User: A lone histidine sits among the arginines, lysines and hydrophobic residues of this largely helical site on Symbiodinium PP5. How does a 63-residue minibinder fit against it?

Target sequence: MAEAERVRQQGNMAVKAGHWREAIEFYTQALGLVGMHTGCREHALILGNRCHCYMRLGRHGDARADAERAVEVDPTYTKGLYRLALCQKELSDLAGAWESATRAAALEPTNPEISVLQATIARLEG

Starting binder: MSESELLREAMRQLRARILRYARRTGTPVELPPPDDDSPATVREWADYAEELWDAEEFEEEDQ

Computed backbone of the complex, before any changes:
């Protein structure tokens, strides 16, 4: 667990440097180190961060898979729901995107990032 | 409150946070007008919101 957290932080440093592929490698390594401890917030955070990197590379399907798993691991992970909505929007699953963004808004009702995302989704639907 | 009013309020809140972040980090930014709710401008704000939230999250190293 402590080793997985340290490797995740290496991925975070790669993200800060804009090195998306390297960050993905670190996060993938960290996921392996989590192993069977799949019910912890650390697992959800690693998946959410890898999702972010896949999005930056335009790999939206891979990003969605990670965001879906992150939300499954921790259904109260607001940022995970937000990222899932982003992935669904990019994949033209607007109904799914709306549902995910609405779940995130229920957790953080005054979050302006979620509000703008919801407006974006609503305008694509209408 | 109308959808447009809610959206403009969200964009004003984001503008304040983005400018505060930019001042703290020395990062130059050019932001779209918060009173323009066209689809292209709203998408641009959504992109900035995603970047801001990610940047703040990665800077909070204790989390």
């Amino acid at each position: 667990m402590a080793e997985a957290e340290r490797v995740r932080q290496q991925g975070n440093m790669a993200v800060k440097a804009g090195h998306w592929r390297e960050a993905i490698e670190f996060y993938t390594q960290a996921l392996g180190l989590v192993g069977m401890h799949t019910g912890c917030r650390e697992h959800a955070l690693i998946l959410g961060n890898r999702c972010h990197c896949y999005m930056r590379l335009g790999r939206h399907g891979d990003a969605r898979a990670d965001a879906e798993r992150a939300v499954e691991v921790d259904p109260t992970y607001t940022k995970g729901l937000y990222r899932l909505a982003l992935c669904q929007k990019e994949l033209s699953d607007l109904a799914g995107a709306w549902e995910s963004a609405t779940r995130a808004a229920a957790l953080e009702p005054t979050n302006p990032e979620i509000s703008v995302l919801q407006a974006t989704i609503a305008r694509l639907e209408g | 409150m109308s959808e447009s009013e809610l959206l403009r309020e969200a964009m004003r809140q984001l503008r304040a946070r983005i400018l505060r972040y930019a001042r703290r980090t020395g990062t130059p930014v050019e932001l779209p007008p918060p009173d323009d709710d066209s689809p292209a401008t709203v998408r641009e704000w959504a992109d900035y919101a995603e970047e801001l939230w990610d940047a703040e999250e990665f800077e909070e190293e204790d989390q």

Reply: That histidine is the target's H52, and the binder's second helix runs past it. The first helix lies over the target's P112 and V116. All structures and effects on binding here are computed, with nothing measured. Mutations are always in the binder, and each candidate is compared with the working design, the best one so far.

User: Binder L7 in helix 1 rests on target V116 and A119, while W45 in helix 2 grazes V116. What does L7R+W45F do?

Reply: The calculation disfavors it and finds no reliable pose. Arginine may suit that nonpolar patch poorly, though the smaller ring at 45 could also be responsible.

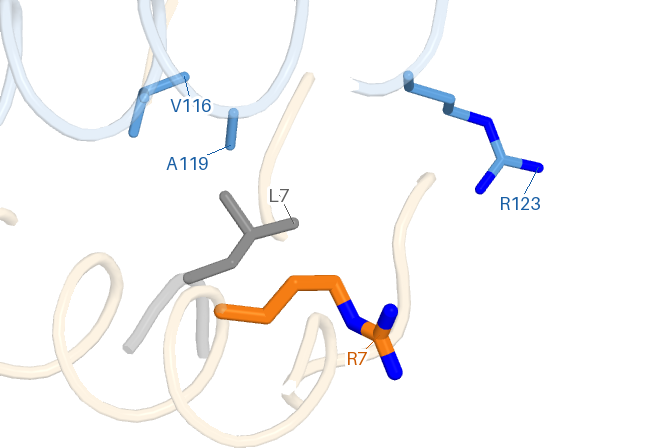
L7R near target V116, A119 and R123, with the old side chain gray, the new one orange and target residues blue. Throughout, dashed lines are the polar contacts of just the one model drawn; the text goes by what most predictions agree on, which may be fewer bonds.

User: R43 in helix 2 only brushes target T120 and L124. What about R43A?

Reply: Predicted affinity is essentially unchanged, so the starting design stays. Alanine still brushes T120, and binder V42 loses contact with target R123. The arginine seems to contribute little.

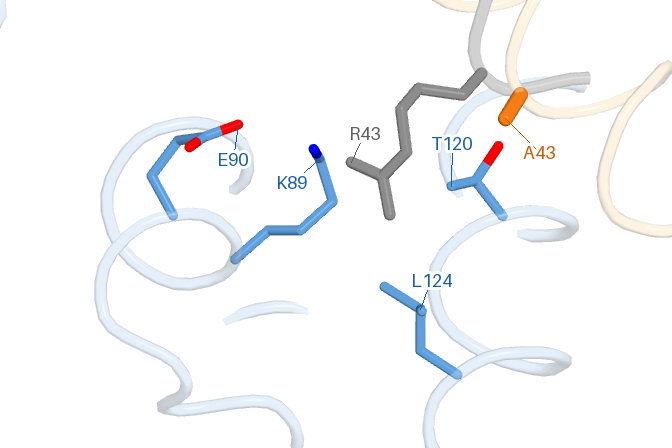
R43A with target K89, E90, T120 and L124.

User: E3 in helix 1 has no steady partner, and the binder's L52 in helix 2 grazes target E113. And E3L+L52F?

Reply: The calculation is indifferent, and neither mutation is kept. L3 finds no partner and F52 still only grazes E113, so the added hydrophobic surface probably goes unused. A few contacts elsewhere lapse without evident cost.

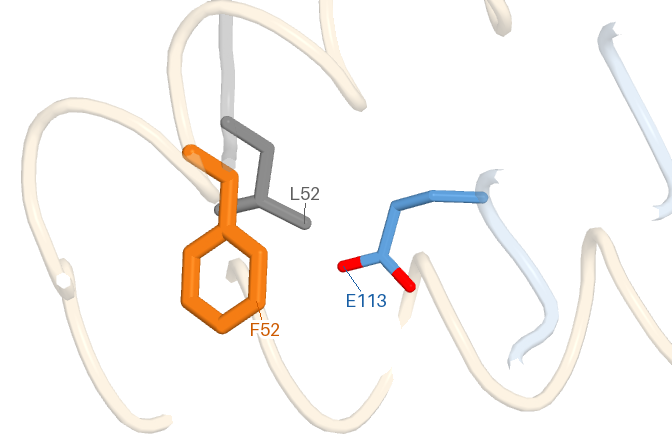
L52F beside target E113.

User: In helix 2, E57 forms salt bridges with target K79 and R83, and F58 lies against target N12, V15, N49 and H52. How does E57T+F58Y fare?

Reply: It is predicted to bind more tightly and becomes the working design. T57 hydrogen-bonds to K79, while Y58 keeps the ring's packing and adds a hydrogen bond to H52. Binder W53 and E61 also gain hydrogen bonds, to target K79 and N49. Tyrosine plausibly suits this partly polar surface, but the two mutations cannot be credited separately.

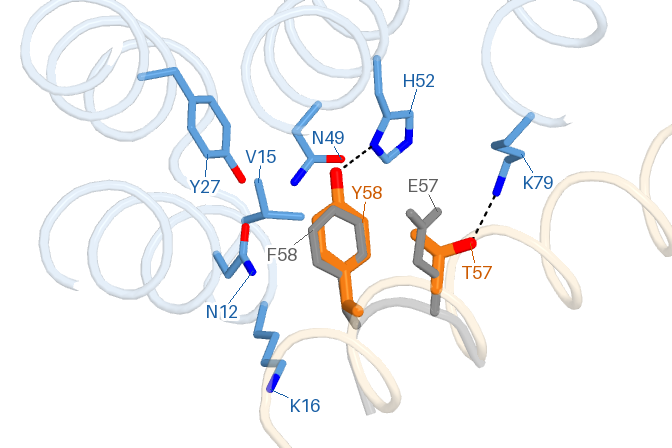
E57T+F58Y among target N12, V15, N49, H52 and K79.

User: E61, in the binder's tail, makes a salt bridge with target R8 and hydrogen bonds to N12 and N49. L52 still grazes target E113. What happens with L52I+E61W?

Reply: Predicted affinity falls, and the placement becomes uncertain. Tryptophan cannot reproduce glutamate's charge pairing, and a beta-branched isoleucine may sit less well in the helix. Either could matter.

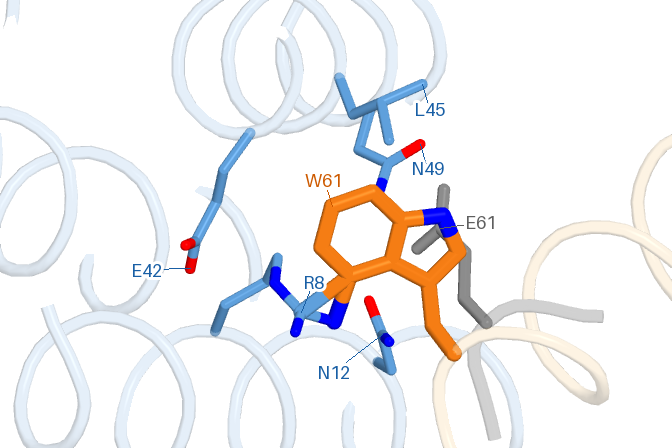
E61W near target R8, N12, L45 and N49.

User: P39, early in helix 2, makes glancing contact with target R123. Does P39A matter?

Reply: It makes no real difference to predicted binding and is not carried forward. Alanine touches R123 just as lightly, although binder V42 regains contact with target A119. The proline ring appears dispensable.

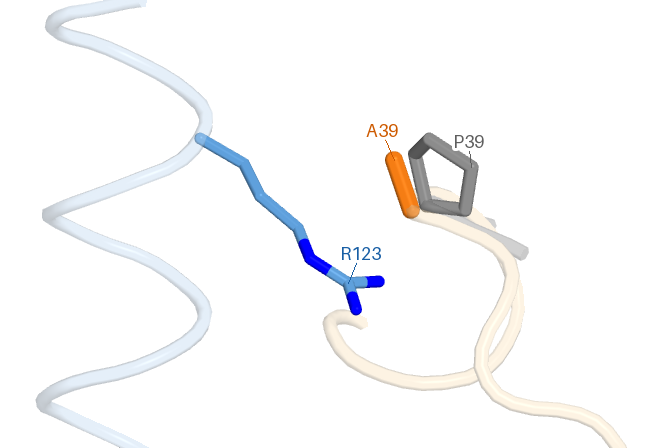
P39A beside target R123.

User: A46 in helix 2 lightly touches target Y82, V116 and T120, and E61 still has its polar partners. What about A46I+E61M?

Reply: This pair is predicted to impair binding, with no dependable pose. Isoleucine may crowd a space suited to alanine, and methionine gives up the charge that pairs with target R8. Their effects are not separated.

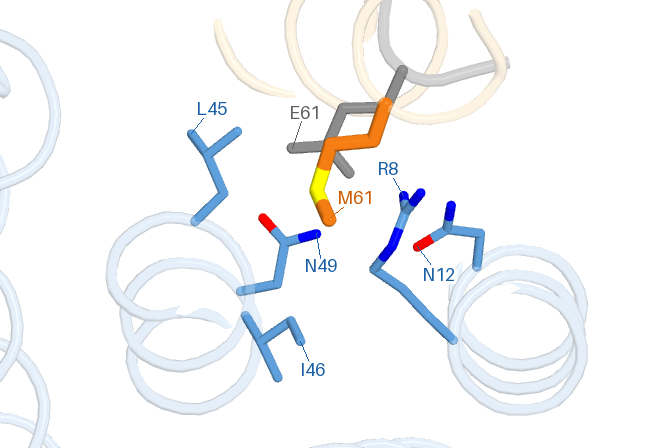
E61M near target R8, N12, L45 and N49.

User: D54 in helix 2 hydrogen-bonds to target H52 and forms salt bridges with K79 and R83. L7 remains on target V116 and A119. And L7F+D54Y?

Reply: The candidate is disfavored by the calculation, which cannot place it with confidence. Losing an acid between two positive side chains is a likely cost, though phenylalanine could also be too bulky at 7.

+ + + +

*Exercise aim*. Above are some records; quote exactly and only the lines that begin at the line containing "L52F beside target E113." and stop after the line containing "User: A46 in", leaving out the pictures.

*Answer area*.
L52F beside target E113.

User: In helix 2, E57 forms salt bridges with target K79 and R83, and F58 lies against target N12, V15, N49 and H52. How does E57T+F58Y fare?

Reply: It is predicted to bind more tightly and becomes the working design. T57 hydrogen-bonds to K79, while Y58 keeps the ring's packing and adds a hydrogen bond to H52. Binder W53 and E61 also gain hydrogen bonds, to target K79 and N49. Tyrosine plausibly suits this partly polar surface, but the two mutations cannot be credited separately.

E57T+F58Y among target N12, V15, N49, H52 and K79.

User: E61, in the binder's tail, makes a salt bridge with target R8 and hydrogen bonds to N12 and N49. L52 still grazes target E113. What happens with L52I+E61W?

Reply: Predicted affinity falls, and the placement becomes uncertain. Tryptophan cannot reproduce glutamate's charge pairing, and a beta-branched isoleucine may sit less well in the helix. Either could matter.

E61W near target R8, N12, L45 and N49.

User: P39, early in helix 2, makes glancing contact with target R123. Does P39A matter?

Reply: It makes no real difference to predicted binding and is not carried forward. Alanine touches R123 just as lightly, although binder V42 regains contact with target A119. The proline ring appears dispensable.

P39A beside target R123.

User: A46 in helix 2 lightly touches target Y82, V116 and T120, and E61 still has its polar partners. What about A46I+E61M?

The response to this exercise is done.